Robert Mott, a high school classmate and graphic designer on the other coast, inspired this idea for my self-assigned project to name the group of stupids (me included) who want to swim chilly Lake Natoma year 'round.
He also recommended Lake Natomaniacs (germs of which are still bouncing about my brainpan) and the Lake Natoma Shrinkage Monitoring Team (with a nod, he says, to George Costanza).
I told him the guys in the bunch already suffer significant shrinkage since the fastest, by so far it's funny, is our friend Kathy Morlan.

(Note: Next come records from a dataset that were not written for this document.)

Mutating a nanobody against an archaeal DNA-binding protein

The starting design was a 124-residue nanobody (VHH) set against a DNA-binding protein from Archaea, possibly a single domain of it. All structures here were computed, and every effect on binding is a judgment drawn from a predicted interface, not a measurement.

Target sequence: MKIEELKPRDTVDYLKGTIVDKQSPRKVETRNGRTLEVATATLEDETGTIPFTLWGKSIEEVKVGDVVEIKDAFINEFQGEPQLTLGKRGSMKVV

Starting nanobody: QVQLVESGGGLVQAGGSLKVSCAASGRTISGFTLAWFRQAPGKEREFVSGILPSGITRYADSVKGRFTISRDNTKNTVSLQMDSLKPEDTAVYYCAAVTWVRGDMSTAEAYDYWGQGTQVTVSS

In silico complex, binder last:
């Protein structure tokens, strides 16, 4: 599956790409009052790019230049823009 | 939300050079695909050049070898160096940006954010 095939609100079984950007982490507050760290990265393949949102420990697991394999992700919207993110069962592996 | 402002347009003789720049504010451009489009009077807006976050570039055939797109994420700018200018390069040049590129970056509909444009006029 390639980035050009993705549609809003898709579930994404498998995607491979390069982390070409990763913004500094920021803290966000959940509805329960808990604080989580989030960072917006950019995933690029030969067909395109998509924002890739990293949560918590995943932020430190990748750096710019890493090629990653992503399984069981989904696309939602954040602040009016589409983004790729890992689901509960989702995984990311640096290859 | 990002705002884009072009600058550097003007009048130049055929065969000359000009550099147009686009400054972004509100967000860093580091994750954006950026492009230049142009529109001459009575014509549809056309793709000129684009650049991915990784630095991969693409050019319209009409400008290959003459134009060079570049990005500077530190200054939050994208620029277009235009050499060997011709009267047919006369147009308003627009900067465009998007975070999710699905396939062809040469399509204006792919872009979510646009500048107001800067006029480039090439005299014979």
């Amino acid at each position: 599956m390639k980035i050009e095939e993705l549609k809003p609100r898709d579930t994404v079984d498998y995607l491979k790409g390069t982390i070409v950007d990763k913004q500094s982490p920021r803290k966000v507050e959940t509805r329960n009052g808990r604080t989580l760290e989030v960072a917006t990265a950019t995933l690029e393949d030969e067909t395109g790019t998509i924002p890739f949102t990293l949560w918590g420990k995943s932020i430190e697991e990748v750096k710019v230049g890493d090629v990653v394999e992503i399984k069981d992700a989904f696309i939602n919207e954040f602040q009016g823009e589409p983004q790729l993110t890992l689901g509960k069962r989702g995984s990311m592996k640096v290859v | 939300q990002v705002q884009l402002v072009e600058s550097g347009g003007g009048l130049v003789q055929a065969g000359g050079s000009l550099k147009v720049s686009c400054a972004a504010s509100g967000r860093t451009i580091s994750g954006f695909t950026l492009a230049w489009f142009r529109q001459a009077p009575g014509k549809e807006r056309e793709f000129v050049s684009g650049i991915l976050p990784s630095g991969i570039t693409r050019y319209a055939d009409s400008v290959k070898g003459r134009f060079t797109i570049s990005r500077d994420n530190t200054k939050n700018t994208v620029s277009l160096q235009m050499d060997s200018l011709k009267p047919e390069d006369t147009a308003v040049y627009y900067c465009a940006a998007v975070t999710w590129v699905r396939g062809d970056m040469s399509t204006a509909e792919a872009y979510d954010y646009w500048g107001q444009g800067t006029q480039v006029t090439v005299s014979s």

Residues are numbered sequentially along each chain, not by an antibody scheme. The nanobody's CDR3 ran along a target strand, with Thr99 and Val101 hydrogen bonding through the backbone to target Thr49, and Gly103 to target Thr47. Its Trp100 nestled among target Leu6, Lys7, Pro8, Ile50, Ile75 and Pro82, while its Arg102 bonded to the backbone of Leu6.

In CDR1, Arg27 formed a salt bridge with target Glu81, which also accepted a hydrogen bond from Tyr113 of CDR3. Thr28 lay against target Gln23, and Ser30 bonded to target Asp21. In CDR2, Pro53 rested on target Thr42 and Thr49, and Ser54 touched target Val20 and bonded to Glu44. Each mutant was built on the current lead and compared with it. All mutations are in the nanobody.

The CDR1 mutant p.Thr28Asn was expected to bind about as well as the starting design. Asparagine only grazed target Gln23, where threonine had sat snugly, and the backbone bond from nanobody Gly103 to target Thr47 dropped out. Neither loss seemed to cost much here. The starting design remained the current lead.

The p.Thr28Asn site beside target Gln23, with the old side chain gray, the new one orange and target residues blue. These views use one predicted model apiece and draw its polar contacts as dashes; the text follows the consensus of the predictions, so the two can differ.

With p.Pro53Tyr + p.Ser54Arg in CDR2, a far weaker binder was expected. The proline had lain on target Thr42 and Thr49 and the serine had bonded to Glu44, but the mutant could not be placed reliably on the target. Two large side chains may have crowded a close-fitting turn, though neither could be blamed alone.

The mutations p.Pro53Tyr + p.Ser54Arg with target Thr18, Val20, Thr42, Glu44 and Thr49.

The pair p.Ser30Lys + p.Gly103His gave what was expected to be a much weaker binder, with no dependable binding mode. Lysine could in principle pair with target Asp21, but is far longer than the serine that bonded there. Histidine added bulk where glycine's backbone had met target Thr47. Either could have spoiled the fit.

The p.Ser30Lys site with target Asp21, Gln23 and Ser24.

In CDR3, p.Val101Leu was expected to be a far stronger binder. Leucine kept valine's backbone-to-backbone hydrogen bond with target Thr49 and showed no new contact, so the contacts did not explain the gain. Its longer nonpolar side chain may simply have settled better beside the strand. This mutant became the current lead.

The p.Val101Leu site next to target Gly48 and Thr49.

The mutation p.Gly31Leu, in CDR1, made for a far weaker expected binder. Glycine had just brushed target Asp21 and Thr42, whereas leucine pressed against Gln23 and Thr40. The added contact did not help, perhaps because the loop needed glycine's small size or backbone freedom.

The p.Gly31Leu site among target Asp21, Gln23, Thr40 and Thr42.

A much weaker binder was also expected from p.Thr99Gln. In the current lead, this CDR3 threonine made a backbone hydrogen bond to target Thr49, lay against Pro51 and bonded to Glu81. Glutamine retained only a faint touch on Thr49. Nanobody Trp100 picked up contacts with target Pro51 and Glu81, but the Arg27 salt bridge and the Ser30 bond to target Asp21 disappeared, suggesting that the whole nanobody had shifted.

The monsters of Robert's recommendation took hold of me right away. Of course, Loch Natoma, like Loch Ness! I immediately pictured the nebulous pictures of Nessie (and of Champ, the monster that feeds the imagination of New Yorkers and Vermonters and Canadians who share Lake Champlain), especially the indeterminate bumps above the surface of the water that follow the vague shape of what may be a head.
I turned the bumps into the synchronized strokes of swimmers (would that we were ever that close or that coordinated in the water!), and created a goggle-eyed monster.

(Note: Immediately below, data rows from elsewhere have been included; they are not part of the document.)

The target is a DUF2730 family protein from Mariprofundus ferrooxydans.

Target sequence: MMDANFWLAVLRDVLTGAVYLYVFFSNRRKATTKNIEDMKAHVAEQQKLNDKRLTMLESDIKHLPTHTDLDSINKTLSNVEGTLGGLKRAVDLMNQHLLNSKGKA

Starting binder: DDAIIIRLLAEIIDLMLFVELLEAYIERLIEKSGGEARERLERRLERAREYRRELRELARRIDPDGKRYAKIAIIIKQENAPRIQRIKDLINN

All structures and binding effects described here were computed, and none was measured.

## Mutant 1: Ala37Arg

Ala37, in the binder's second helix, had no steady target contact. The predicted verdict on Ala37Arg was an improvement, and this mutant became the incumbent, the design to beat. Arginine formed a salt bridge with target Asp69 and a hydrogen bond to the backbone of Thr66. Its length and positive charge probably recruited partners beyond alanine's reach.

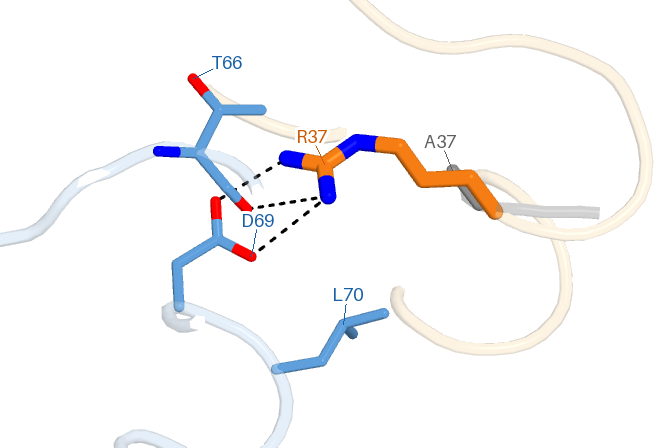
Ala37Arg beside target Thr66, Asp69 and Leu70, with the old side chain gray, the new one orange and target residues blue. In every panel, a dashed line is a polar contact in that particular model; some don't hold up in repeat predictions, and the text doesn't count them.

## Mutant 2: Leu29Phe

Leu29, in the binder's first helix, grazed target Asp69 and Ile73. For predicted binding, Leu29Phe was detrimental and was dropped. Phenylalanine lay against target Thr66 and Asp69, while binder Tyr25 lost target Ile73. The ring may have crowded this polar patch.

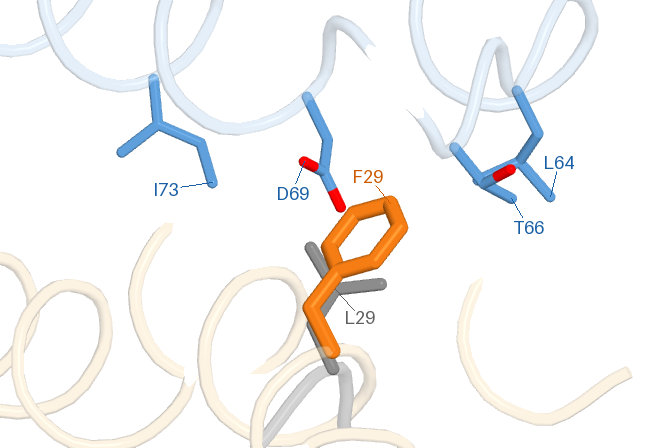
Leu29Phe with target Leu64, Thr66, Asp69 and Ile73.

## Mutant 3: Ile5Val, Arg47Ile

(Which reminds me, did you know Mark Spitz won his seven gold medals during the 1972 Olympics swimming without goggles?! And the drag of a porn star's enormous mustache?! Boggling!)
The logo needed a lot of green to reflect the barely translucent Natoma waters.
I'm not sure about the letterforms, which I made up. I think they fight with the illustration, and with each other, as if half formed from a half-formed and caffeine-bereft brow. Or maybe it's the Berthold City typeface that needs to go. Hmm.
Another idea just dislodged from the unfurling folds of my brain is this (right), which is a bit more cerebral and therefore really, really dumb.
Who's got more ideas with which I can muck about?